The generous interpretation is that Samsung’s process captures blurry details in the original photograph and then upscales them using AI. This is an established technique that has its problems (see: Xerox copiers altering numbers when upscaling fuzzy originals), and I don’t think it would make the resulting photograph fake. But as the Reddit tests show, Samsung’s process is more intrusive than this: it doesn’t just improve the sharpness of blurry details, it creates them. It’s at this point that I think most people would agree the resulting image is, for better or worse, fake.

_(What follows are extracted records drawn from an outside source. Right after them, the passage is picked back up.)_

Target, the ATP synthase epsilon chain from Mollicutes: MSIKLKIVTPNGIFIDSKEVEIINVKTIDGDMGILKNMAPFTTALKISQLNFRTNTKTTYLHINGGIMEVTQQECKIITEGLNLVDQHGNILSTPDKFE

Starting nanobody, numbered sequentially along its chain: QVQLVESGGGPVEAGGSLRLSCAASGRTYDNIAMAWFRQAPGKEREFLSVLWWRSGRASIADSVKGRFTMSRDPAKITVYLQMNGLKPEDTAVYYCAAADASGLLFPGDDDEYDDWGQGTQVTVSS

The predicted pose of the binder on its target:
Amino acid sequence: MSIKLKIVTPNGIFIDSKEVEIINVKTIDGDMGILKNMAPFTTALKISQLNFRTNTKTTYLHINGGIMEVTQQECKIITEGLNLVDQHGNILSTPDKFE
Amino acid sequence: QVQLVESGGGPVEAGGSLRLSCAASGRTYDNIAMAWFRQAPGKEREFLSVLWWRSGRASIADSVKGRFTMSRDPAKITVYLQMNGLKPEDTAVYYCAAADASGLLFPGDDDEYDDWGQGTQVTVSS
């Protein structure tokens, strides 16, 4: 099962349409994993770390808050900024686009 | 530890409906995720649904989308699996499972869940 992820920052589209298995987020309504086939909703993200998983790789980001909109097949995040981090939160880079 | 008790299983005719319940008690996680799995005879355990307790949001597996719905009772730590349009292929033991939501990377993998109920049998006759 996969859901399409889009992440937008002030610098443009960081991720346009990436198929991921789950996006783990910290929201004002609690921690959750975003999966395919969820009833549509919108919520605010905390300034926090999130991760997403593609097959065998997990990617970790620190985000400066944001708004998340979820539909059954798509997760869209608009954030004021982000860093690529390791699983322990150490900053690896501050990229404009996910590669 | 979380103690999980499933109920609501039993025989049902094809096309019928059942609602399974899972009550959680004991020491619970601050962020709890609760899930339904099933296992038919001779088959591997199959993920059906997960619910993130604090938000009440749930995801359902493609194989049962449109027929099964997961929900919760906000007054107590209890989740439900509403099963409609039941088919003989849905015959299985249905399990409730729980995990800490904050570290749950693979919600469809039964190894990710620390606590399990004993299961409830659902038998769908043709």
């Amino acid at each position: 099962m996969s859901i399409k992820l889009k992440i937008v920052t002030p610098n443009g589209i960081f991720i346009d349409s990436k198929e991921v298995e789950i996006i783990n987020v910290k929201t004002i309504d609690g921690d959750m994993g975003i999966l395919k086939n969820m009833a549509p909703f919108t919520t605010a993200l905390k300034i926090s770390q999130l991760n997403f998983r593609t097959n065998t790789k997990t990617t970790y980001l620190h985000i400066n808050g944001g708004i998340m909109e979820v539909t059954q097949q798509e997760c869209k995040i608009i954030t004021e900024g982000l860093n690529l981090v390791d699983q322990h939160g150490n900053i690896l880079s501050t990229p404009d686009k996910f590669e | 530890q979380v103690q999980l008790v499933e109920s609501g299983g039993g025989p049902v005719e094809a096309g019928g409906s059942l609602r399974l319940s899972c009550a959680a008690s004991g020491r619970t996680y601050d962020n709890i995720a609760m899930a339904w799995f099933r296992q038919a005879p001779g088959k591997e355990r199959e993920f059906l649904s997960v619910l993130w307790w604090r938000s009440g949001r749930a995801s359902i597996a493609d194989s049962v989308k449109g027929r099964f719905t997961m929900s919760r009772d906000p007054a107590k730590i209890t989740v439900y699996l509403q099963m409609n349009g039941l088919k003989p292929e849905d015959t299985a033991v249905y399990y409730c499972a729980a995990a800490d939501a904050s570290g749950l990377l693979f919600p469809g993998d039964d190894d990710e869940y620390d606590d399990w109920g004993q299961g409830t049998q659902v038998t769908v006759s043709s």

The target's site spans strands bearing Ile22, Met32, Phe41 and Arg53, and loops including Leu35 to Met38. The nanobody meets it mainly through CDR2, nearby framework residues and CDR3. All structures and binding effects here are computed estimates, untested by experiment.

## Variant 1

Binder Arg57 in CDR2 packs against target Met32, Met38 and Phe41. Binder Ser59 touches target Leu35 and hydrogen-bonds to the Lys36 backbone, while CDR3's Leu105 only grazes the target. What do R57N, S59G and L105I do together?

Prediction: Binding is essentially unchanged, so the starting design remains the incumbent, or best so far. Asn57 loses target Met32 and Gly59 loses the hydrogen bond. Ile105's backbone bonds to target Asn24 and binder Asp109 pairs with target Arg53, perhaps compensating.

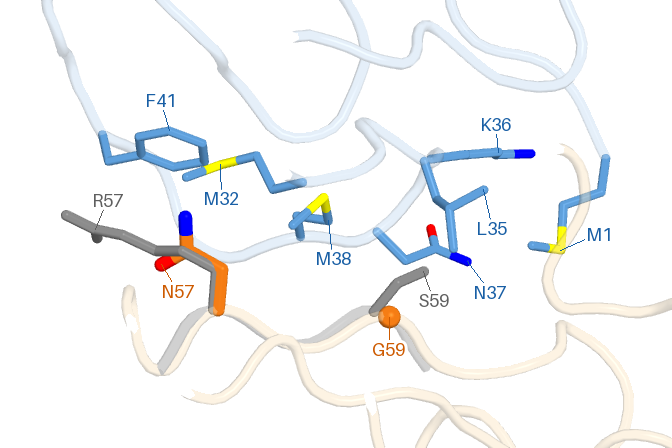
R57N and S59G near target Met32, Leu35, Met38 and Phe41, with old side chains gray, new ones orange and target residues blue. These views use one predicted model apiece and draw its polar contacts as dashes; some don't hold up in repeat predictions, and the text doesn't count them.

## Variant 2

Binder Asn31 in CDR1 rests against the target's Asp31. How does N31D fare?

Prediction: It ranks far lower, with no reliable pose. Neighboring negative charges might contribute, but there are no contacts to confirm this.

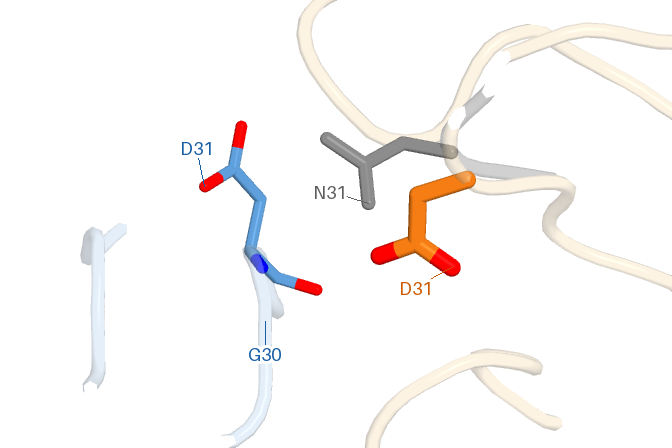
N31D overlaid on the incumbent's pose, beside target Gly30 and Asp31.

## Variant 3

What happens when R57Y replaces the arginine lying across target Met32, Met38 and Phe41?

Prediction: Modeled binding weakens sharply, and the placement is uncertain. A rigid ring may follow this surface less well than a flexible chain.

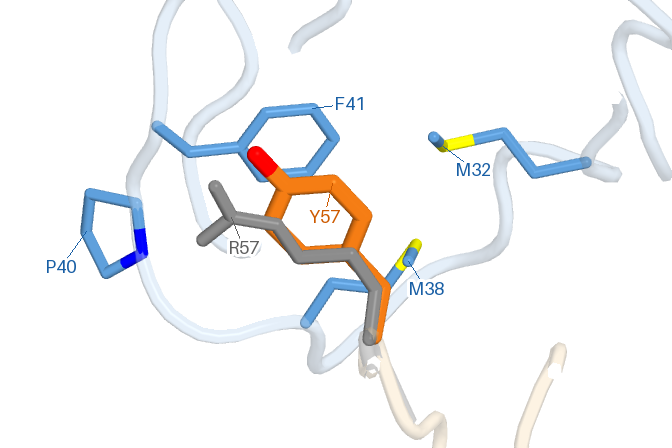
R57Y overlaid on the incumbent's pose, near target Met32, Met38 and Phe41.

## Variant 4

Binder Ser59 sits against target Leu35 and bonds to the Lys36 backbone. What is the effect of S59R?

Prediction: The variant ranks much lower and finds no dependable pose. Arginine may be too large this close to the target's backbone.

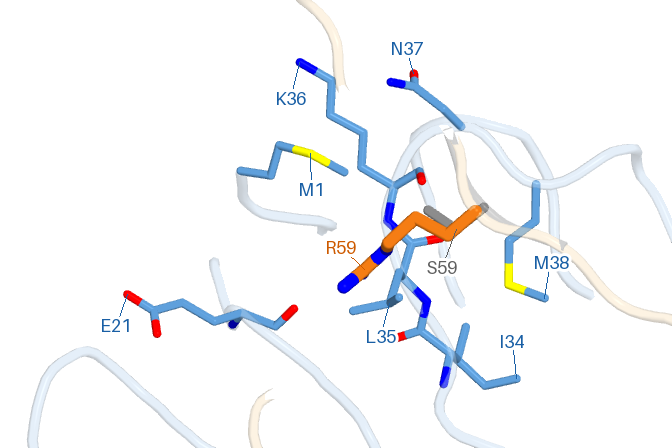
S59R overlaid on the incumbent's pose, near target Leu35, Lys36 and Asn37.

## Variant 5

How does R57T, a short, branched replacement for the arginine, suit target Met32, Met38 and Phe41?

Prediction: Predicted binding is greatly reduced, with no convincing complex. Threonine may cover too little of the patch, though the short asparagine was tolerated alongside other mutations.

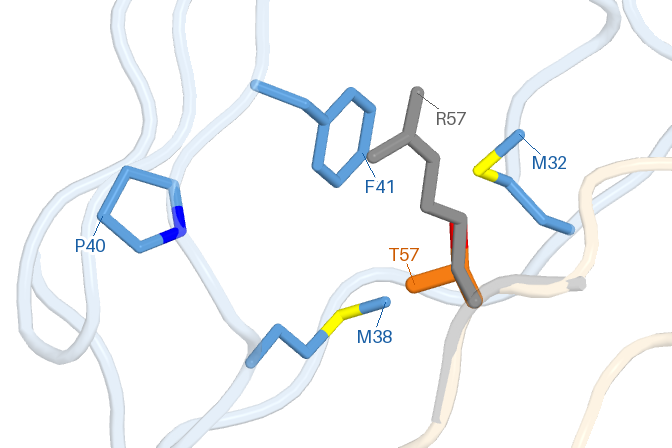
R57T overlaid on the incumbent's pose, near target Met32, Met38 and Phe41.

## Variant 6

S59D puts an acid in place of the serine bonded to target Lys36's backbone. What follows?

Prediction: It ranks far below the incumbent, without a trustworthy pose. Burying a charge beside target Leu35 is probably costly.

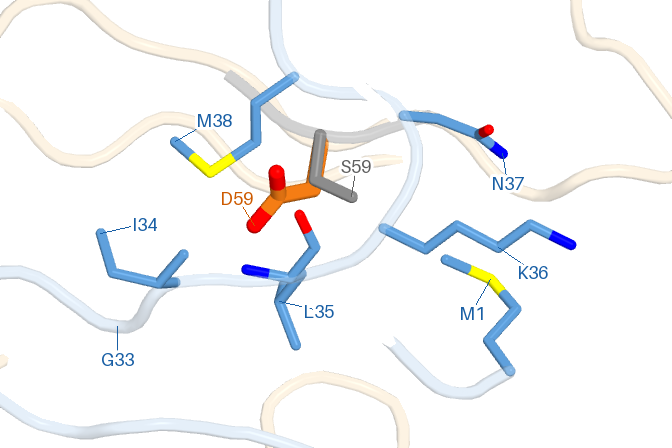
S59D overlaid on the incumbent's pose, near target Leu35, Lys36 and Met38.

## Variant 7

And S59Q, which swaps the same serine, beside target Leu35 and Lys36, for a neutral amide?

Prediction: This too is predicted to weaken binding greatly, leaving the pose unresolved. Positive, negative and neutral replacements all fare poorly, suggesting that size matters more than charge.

The difficulty here is that the concept of "fakeness" is a spectrum rather than a binary. (Like all categories we use to divide the world.) For photography, the standard of "realness" is usually defined by the information received by an optical sensor: the light captured when you take the photo. You can then edit this information pretty extensively the way professional photographers tweak RAW images and adjust color, exposure, contrast, and so on, but the end result is not fake. In this particular case, though, the Moon images captured by Samsung’s phone seem less the result of optical data and more the product of a computational process. In other words: it’s a generated image more than a photo.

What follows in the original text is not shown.